* _DATA SHOWN_
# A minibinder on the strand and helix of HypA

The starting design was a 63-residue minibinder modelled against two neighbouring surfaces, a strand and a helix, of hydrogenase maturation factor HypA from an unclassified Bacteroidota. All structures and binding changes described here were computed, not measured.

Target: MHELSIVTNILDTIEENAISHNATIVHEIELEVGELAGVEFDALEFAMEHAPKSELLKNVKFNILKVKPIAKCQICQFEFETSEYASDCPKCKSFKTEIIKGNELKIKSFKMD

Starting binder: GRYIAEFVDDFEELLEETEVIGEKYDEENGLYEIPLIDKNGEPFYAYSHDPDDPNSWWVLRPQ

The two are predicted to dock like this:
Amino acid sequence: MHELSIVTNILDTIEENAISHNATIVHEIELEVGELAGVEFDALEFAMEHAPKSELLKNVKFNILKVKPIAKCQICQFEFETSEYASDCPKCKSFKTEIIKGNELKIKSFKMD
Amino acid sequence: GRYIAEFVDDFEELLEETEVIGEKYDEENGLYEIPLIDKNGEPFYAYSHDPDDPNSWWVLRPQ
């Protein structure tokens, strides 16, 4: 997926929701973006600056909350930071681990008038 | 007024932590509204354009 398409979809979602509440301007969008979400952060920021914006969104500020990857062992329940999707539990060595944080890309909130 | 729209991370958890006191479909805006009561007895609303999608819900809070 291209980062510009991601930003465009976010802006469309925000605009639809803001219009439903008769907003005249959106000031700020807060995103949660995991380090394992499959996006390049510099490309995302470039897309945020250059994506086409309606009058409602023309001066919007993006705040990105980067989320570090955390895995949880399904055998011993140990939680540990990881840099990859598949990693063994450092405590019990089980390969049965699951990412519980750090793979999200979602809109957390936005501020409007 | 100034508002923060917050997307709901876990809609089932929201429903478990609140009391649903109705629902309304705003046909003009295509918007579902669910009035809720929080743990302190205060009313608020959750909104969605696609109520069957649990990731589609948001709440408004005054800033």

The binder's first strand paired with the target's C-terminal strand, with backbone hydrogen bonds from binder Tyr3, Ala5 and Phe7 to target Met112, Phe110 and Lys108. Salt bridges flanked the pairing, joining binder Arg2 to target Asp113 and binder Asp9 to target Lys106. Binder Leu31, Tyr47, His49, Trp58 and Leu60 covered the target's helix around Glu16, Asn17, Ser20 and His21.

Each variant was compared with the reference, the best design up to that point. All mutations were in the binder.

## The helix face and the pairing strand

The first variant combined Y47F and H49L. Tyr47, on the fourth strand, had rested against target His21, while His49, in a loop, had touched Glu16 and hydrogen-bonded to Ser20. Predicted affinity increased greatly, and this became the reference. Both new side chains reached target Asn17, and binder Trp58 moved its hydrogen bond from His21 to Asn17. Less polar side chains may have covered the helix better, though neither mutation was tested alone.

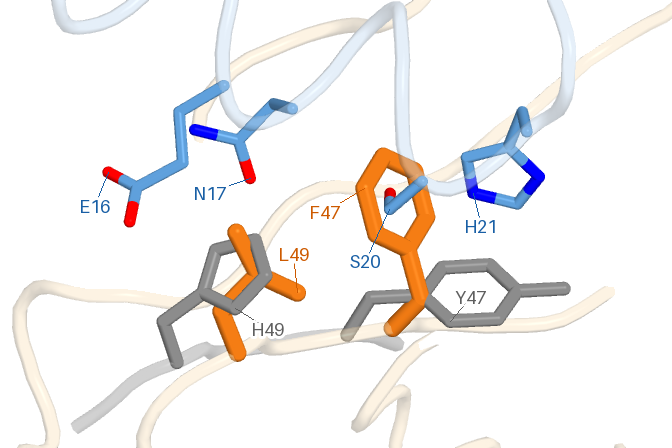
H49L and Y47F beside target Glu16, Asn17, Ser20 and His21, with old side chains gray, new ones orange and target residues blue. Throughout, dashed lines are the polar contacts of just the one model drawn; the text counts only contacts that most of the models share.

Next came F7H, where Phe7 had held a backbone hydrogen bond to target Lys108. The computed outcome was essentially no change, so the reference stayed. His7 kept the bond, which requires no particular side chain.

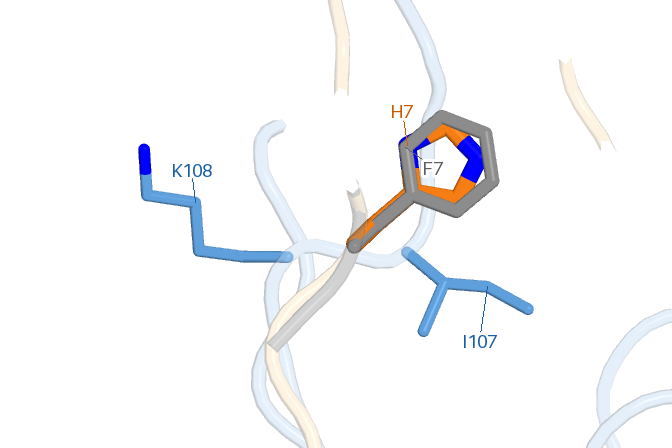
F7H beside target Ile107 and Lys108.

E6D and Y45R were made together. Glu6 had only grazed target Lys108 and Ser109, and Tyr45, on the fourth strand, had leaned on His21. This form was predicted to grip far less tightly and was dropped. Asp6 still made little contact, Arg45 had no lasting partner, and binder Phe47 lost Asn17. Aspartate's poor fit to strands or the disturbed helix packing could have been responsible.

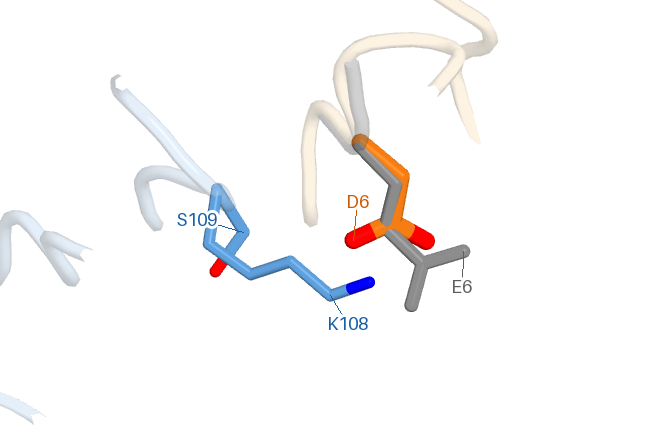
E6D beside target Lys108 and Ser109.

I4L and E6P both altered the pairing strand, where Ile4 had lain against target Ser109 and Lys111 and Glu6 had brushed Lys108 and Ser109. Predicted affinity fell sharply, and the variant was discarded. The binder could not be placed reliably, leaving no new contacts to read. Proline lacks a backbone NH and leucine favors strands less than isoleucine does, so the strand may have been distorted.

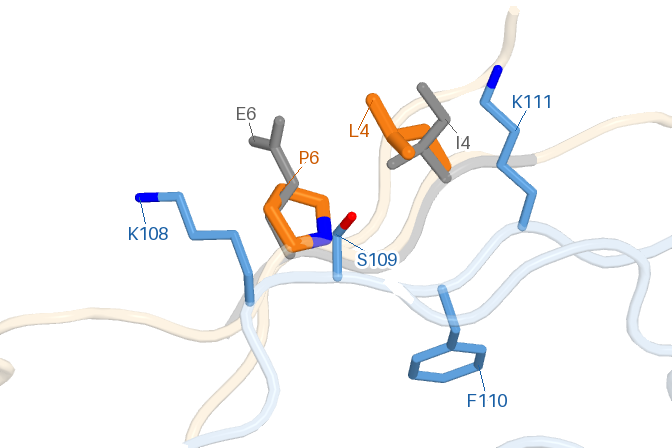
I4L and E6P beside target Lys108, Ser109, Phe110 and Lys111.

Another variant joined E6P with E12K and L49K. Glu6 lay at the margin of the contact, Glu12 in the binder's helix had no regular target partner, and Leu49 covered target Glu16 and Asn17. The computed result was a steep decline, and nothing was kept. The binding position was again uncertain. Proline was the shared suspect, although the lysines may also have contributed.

* _EXERCISE OBJECTIVE_
A word-for-word repeat is expected of the lines from the one with "F7H beside target Ile107 and Lys108." to the end of the data, both included; pictures are not part of it.

* _ANSWER SPACE_
F7H beside target Ile107 and Lys108.

E6D and Y45R were made together. Glu6 had only grazed target Lys108 and Ser109, and Tyr45, on the fourth strand, had leaned on His21. This form was predicted to grip far less tightly and was dropped. Asp6 still made little contact, Arg45 had no lasting partner, and binder Phe47 lost Asn17. Aspartate's poor fit to strands or the disturbed helix packing could have been responsible.

E6D beside target Lys108 and Ser109.

I4L and E6P both altered the pairing strand, where Ile4 had lain against target Ser109 and Lys111 and Glu6 had brushed Lys108 and Ser109. Predicted affinity fell sharply, and the variant was discarded. The binder could not be placed reliably, leaving no new contacts to read. Proline lacks a backbone NH and leucine favors strands less than isoleucine does, so the strand may have been distorted.

I4L and E6P beside target Lys108, Ser109, Phe110 and Lys111.

Another variant joined E6P with E12K and L49K. Glu6 lay at the margin of the contact, Glu12 in the binder's helix had no regular target partner, and Leu49 covered target Glu16 and Asn17. The computed result was a steep decline, and nothing was kept. The binding position was again uncertain. Proline was the shared suspect, although the lysines may also have contributed.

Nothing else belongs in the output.